Dataset excerpts
__________

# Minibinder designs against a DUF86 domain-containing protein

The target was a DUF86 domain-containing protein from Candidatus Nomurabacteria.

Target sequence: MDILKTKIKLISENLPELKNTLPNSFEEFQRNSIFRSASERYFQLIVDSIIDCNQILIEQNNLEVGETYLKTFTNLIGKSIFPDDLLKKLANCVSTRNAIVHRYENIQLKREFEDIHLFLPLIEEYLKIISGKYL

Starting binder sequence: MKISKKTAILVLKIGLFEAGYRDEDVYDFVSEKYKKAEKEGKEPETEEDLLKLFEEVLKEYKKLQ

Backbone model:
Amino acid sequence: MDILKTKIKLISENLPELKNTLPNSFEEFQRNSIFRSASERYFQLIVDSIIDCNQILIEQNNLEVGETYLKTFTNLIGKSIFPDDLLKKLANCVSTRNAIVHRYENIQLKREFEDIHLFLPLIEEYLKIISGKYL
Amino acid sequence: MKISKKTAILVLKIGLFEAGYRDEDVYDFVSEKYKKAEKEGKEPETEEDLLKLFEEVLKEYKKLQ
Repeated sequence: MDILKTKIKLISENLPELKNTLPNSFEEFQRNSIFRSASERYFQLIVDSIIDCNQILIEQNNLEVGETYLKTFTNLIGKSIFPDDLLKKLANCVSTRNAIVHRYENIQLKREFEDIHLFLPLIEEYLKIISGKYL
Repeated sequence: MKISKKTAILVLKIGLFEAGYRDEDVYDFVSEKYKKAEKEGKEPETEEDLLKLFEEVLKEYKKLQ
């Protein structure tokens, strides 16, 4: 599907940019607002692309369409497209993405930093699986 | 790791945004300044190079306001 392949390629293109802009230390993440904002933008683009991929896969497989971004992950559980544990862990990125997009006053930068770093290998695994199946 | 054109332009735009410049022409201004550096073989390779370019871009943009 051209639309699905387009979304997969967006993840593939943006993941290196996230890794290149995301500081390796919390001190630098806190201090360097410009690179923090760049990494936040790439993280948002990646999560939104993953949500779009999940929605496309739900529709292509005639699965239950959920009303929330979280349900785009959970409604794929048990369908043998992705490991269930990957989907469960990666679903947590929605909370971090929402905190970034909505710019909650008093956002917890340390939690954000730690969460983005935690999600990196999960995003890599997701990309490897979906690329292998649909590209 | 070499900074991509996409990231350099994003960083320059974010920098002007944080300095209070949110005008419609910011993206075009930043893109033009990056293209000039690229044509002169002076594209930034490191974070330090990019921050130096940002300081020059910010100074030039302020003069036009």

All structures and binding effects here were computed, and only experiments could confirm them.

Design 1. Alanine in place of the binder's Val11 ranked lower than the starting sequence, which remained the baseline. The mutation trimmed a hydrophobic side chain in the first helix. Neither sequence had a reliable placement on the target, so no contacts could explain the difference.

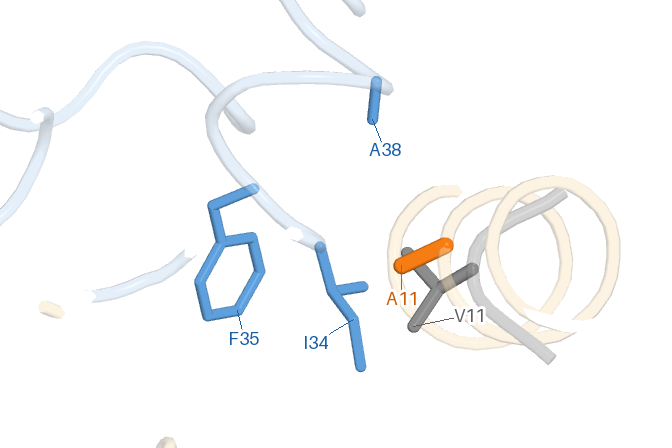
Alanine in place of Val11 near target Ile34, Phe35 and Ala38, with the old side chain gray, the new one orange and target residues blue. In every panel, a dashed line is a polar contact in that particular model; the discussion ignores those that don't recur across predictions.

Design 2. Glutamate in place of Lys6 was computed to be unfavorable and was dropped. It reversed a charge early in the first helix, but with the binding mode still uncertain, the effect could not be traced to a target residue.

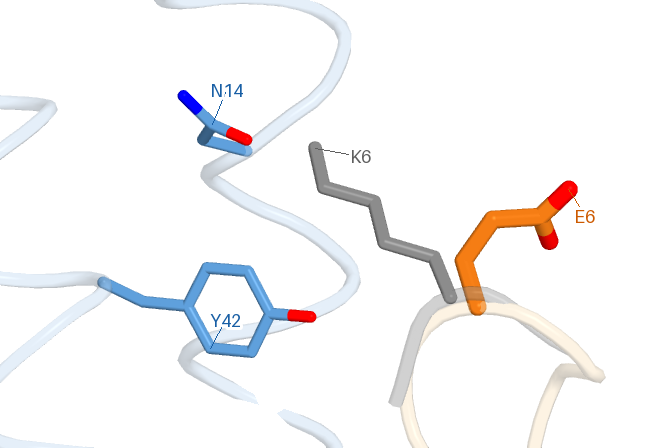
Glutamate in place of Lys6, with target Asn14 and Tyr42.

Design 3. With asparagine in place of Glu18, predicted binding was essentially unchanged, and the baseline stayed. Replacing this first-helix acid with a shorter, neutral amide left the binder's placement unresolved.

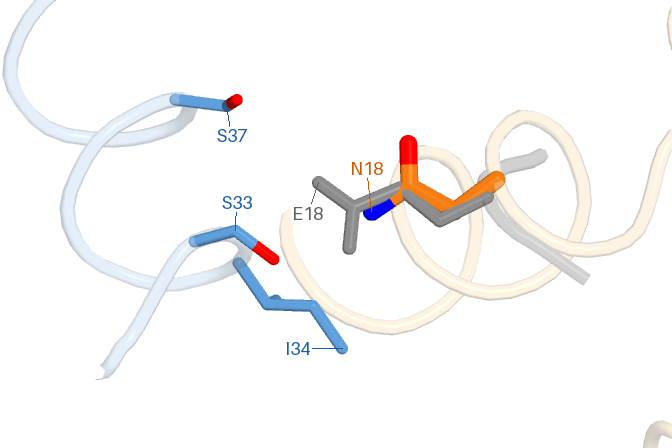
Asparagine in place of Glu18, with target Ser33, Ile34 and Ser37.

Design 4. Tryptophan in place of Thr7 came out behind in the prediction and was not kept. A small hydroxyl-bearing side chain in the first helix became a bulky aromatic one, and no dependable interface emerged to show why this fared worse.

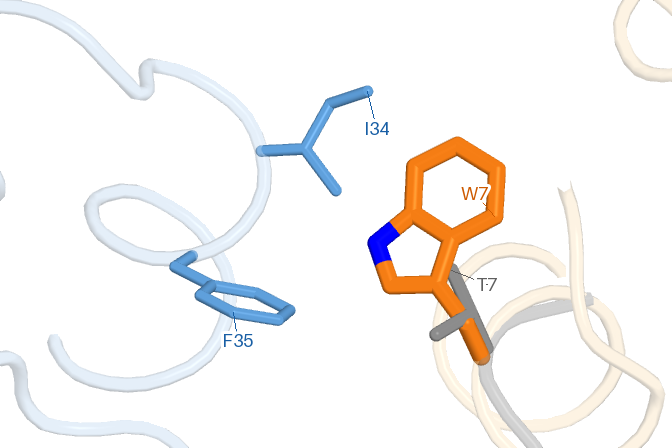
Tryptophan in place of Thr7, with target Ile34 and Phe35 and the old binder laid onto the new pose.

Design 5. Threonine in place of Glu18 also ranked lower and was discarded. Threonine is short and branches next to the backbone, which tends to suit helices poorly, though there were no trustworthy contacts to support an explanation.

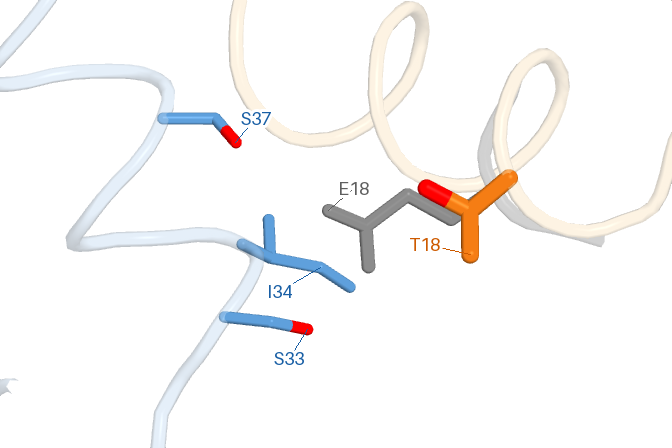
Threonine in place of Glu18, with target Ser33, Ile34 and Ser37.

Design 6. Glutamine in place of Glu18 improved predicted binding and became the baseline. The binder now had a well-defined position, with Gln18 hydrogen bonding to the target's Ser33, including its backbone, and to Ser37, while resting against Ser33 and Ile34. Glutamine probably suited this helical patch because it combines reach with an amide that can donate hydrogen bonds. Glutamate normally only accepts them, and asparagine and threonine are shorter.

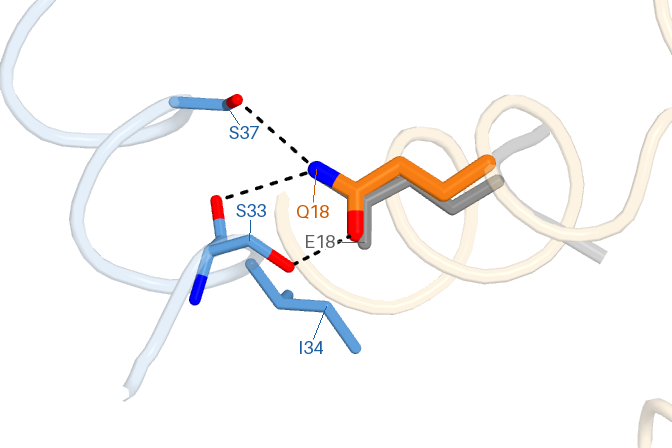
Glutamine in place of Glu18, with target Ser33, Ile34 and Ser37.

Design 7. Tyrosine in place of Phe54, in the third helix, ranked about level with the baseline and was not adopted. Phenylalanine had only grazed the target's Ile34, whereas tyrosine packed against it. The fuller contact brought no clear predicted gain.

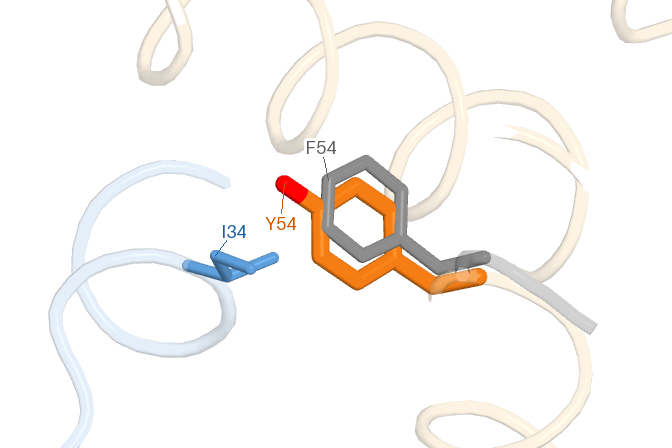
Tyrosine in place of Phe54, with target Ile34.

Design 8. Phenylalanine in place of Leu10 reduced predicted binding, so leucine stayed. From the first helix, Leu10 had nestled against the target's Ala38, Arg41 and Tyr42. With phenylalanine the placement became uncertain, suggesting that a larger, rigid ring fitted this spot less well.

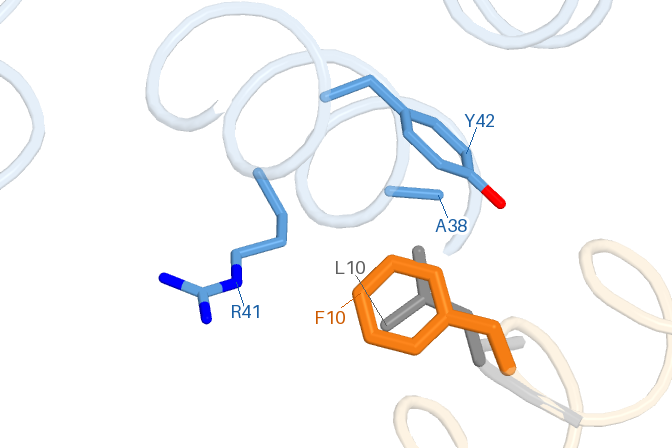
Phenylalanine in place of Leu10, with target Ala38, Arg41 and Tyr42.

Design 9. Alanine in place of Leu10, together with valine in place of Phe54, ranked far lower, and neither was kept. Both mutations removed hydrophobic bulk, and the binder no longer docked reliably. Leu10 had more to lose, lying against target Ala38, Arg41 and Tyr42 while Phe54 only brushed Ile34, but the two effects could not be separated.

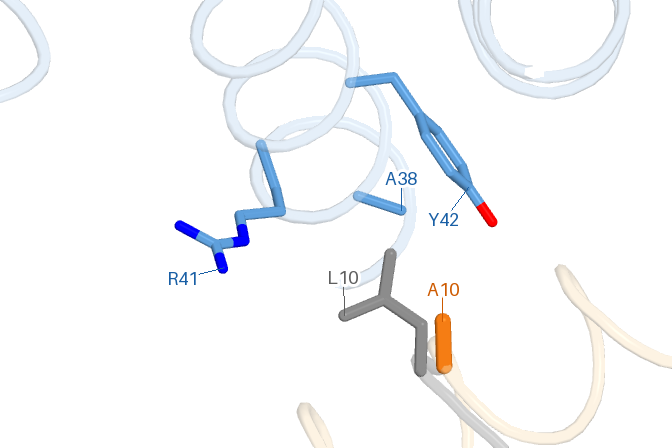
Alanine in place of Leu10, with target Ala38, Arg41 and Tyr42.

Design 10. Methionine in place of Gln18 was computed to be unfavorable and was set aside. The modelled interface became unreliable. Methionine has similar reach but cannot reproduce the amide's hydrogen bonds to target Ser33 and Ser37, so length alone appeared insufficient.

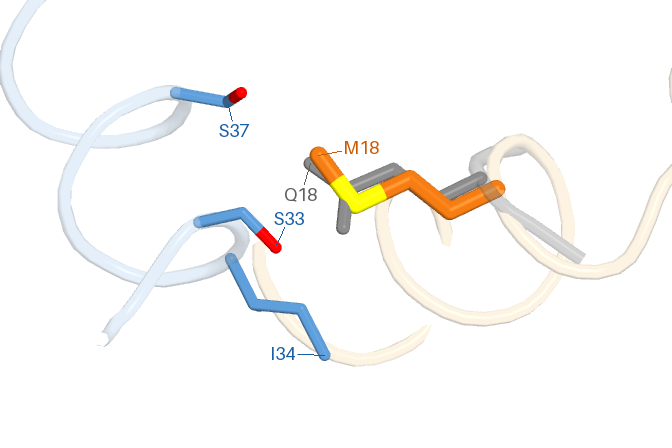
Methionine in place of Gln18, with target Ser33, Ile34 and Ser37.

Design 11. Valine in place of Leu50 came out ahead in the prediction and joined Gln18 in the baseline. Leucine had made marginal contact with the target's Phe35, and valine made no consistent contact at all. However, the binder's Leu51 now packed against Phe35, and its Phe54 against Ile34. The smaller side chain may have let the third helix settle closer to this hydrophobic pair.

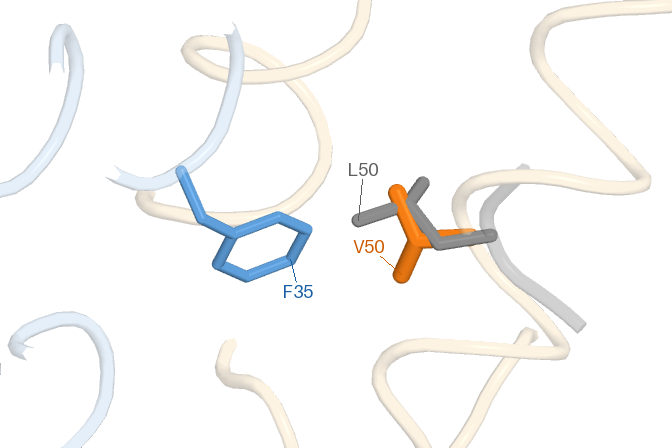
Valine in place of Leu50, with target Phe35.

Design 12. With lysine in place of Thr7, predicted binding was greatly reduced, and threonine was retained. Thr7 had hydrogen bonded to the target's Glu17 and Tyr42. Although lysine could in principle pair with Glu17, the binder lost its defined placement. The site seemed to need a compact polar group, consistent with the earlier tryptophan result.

__________

What is being asked: Reproduce all the entries that precede this task, word for word, minus any pictures.

Result below:
# Minibinder designs against a DUF86 domain-containing protein

The target was a DUF86 domain-containing protein from Candidatus Nomurabacteria.

Target sequence: MDILKTKIKLISENLPELKNTLPNSFEEFQRNSIFRSASERYFQLIVDSIIDCNQILIEQNNLEVGETYLKTFTNLIGKSIFPDDLLKKLANCVSTRNAIVHRYENIQLKREFEDIHLFLPLIEEYLKIISGKYL

Starting binder sequence: MKISKKTAILVLKIGLFEAGYRDEDVYDFVSEKYKKAEKEGKEPETEEDLLKLFEEVLKEYKKLQ

Backbone model:
Amino acid sequence: MDILKTKIKLISENLPELKNTLPNSFEEFQRNSIFRSASERYFQLIVDSIIDCNQILIEQNNLEVGETYLKTFTNLIGKSIFPDDLLKKLANCVSTRNAIVHRYENIQLKREFEDIHLFLPLIEEYLKIISGKYL
Amino acid sequence: MKISKKTAILVLKIGLFEAGYRDEDVYDFVSEKYKKAEKEGKEPETEEDLLKLFEEVLKEYKKLQ
Repeated sequence: MDILKTKIKLISENLPELKNTLPNSFEEFQRNSIFRSASERYFQLIVDSIIDCNQILIEQNNLEVGETYLKTFTNLIGKSIFPDDLLKKLANCVSTRNAIVHRYENIQLKREFEDIHLFLPLIEEYLKIISGKYL
Repeated sequence: MKISKKTAILVLKIGLFEAGYRDEDVYDFVSEKYKKAEKEGKEPETEEDLLKLFEEVLKEYKKLQ
């Protein structure tokens, strides 16, 4: 599907940019607002692309369409497209993405930093699986 | 790791945004300044190079306001 392949390629293109802009230390993440904002933008683009991929896969497989971004992950559980544990862990990125997009006053930068770093290998695994199946 | 054109332009735009410049022409201004550096073989390779370019871009943009 051209639309699905387009979304997969967006993840593939943006993941290196996230890794290149995301500081390796919390001190630098806190201090360097410009690179923090760049990494936040790439993280948002990646999560939104993953949500779009999940929605496309739900529709292509005639699965239950959920009303929330979280349900785009959970409604794929048990369908043998992705490991269930990957989907469960990666679903947590929605909370971090929402905190970034909505710019909650008093956002917890340390939690954000730690969460983005935690999600990196999960995003890599997701990309490897979906690329292998649909590209 | 070499900074991509996409990231350099994003960083320059974010920098002007944080300095209070949110005008419609910011993206075009930043893109033009990056293209000039690229044509002169002076594209930034490191974070330090990019921050130096940002300081020059910010100074030039302020003069036009």

All structures and binding effects here were computed, and only experiments could confirm them.

Design 1. Alanine in place of the binder's Val11 ranked lower than the starting sequence, which remained the baseline. The mutation trimmed a hydrophobic side chain in the first helix. Neither sequence had a reliable placement on the target, so no contacts could explain the difference.

Alanine in place of Val11 near target Ile34, Phe35 and Ala38, with the old side chain gray, the new one orange and target residues blue. In every panel, a dashed line is a polar contact in that particular model; the discussion ignores those that don't recur across predictions.

Design 2. Glutamate in place of Lys6 was computed to be unfavorable and was dropped. It reversed a charge early in the first helix, but with the binding mode still uncertain, the effect could not be traced to a target residue.

Glutamate in place of Lys6, with target Asn14 and Tyr42.

Design 3. With asparagine in place of Glu18, predicted binding was essentially unchanged, and the baseline stayed. Replacing this first-helix acid with a shorter, neutral amide left the binder's placement unresolved.

Asparagine in place of Glu18, with target Ser33, Ile34 and Ser37.

Design 4. Tryptophan in place of Thr7 came out behind in the prediction and was not kept. A small hydroxyl-bearing side chain in the first helix became a bulky aromatic one, and no dependable interface emerged to show why this fared worse.

Tryptophan in place of Thr7, with target Ile34 and Phe35 and the old binder laid onto the new pose.

Design 5. Threonine in place of Glu18 also ranked lower and was discarded. Threonine is short and branches next to the backbone, which tends to suit helices poorly, though there were no trustworthy contacts to support an explanation.

Threonine in place of Glu18, with target Ser33, Ile34 and Ser37.

Design 6. Glutamine in place of Glu18 improved predicted binding and became the baseline. The binder now had a well-defined position, with Gln18 hydrogen bonding to the target's Ser33, including its backbone, and to Ser37, while resting against Ser33 and Ile34. Glutamine probably suited this helical patch because it combines reach with an amide that can donate hydrogen bonds. Glutamate normally only accepts them, and asparagine and threonine are shorter.

Glutamine in place of Glu18, with target Ser33, Ile34 and Ser37.

Design 7. Tyrosine in place of Phe54, in the third helix, ranked about level with the baseline and was not adopted. Phenylalanine had only grazed the target's Ile34, whereas tyrosine packed against it. The fuller contact brought no clear predicted gain.

Tyrosine in place of Phe54, with target Ile34.

Design 8. Phenylalanine in place of Leu10 reduced predicted binding, so leucine stayed. From the first helix, Leu10 had nestled against the target's Ala38, Arg41 and Tyr42. With phenylalanine the placement became uncertain, suggesting that a larger, rigid ring fitted this spot less well.

Phenylalanine in place of Leu10, with target Ala38, Arg41 and Tyr42.

Design 9. Alanine in place of Leu10, together with valine in place of Phe54, ranked far lower, and neither was kept. Both mutations removed hydrophobic bulk, and the binder no longer docked reliably. Leu10 had more to lose, lying against target Ala38, Arg41 and Tyr42 while Phe54 only brushed Ile34, but the two effects could not be separated.

Alanine in place of Leu10, with target Ala38, Arg41 and Tyr42.

Design 10. Methionine in place of Gln18 was computed to be unfavorable and was set aside. The modelled interface became unreliable. Methionine has similar reach but cannot reproduce the amide's hydrogen bonds to target Ser33 and Ser37, so length alone appeared insufficient.

Methionine in place of Gln18, with target Ser33, Ile34 and Ser37.

Design 11. Valine in place of Leu50 came out ahead in the prediction and joined Gln18 in the baseline. Leucine had made marginal contact with the target's Phe35, and valine made no consistent contact at all. However, the binder's Leu51 now packed against Phe35, and its Phe54 against Ile34. The smaller side chain may have let the third helix settle closer to this hydrophobic pair.

Valine in place of Leu50, with target Phe35.

Design 12. With lysine in place of Thr7, predicted binding was greatly reduced, and threonine was retained. Thr7 had hydrogen bonded to the target's Glu17 and Tyr42. Although lysine could in principle pair with Glu17, the binder lost its defined placement. The site seemed to need a compact polar group, consistent with the earlier tryptophan result.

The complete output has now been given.